Report every line in the listing that contains the string "variant".

─── DATA FOR PROCESSING

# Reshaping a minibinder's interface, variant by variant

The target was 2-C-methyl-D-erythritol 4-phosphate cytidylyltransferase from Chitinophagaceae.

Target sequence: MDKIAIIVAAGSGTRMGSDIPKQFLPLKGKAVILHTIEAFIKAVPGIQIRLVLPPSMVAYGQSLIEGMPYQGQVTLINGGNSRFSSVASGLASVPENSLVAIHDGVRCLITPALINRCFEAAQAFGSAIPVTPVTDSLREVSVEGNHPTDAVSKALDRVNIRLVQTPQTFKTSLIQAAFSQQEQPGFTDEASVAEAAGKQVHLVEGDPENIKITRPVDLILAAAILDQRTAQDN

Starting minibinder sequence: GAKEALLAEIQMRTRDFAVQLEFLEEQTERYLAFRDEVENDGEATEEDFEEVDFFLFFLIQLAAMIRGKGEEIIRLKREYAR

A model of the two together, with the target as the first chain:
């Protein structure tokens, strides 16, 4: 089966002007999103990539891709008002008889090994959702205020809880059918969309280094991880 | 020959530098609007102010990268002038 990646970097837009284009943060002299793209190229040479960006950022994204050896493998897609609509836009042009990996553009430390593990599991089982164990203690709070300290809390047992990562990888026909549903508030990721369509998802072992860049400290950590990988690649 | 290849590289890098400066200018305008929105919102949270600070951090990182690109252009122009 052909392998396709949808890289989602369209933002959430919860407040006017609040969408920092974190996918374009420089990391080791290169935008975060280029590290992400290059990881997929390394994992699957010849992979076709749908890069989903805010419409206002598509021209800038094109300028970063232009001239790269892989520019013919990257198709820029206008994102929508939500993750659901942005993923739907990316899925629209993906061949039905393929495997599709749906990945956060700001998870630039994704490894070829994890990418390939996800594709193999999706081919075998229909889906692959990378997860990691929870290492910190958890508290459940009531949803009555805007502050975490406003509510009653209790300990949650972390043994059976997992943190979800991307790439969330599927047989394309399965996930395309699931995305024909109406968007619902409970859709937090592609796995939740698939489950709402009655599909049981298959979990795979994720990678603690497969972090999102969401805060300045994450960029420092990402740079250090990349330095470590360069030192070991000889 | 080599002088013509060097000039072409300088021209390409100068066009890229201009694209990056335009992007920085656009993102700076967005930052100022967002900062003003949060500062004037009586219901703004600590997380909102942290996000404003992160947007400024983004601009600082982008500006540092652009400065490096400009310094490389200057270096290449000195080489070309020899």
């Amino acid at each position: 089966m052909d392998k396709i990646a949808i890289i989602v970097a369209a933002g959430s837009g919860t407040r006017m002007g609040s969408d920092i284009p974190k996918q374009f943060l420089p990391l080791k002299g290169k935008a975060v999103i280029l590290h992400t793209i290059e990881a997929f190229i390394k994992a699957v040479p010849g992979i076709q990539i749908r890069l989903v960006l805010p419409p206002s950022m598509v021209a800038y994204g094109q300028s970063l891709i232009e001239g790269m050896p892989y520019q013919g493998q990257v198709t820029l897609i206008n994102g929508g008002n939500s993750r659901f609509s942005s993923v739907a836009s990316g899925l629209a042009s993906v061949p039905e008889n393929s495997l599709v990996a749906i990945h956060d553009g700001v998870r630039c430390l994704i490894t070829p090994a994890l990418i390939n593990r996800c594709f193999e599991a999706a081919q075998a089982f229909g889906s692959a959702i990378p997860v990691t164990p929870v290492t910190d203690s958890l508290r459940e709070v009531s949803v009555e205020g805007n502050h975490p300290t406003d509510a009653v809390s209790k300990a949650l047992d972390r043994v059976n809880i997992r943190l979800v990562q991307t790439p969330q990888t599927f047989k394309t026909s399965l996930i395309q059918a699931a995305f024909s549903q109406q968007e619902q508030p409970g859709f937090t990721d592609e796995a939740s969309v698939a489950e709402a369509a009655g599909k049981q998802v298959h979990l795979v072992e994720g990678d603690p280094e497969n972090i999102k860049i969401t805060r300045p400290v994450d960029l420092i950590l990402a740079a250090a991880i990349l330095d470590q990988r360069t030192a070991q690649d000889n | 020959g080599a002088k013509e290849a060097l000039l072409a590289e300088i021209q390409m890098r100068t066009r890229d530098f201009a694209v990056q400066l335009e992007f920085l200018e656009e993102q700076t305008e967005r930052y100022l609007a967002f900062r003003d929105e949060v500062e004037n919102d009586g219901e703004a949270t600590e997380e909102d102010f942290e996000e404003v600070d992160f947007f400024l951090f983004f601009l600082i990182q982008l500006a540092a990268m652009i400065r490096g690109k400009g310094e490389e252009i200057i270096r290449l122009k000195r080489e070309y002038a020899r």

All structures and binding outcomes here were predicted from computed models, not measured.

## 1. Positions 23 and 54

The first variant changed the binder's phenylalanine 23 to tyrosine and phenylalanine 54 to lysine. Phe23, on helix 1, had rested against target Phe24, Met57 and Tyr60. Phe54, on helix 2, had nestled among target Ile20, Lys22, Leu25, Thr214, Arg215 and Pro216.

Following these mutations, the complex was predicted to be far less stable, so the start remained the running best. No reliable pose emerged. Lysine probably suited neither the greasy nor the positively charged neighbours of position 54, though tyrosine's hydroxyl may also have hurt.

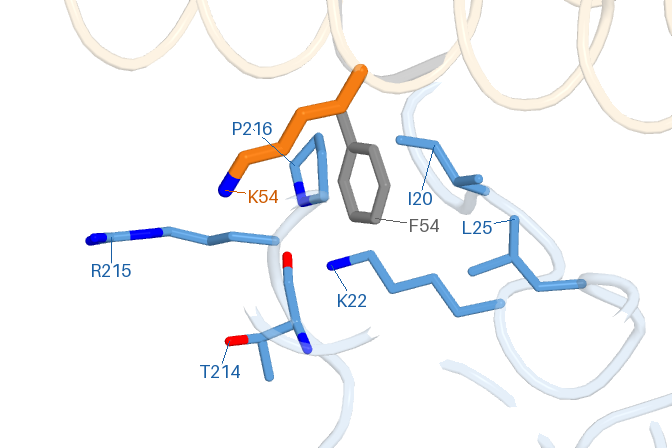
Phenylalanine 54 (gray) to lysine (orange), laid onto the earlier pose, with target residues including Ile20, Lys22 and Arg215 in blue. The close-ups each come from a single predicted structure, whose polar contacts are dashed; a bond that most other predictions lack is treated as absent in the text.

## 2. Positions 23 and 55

──────

> **YOUR SOLUTION**
# Reshaping a minibinder's interface, variant by variant
The first variant changed the binder's phenylalanine 23 to tyrosine and phenylalanine 54 to lysine. Phe23, on helix 1, had rested against target Phe24, Met57 and Tyr60. Phe54, on helix 2, had nestled among target Ile20, Lys22, Leu25, Thr214, Arg215 and Pro216.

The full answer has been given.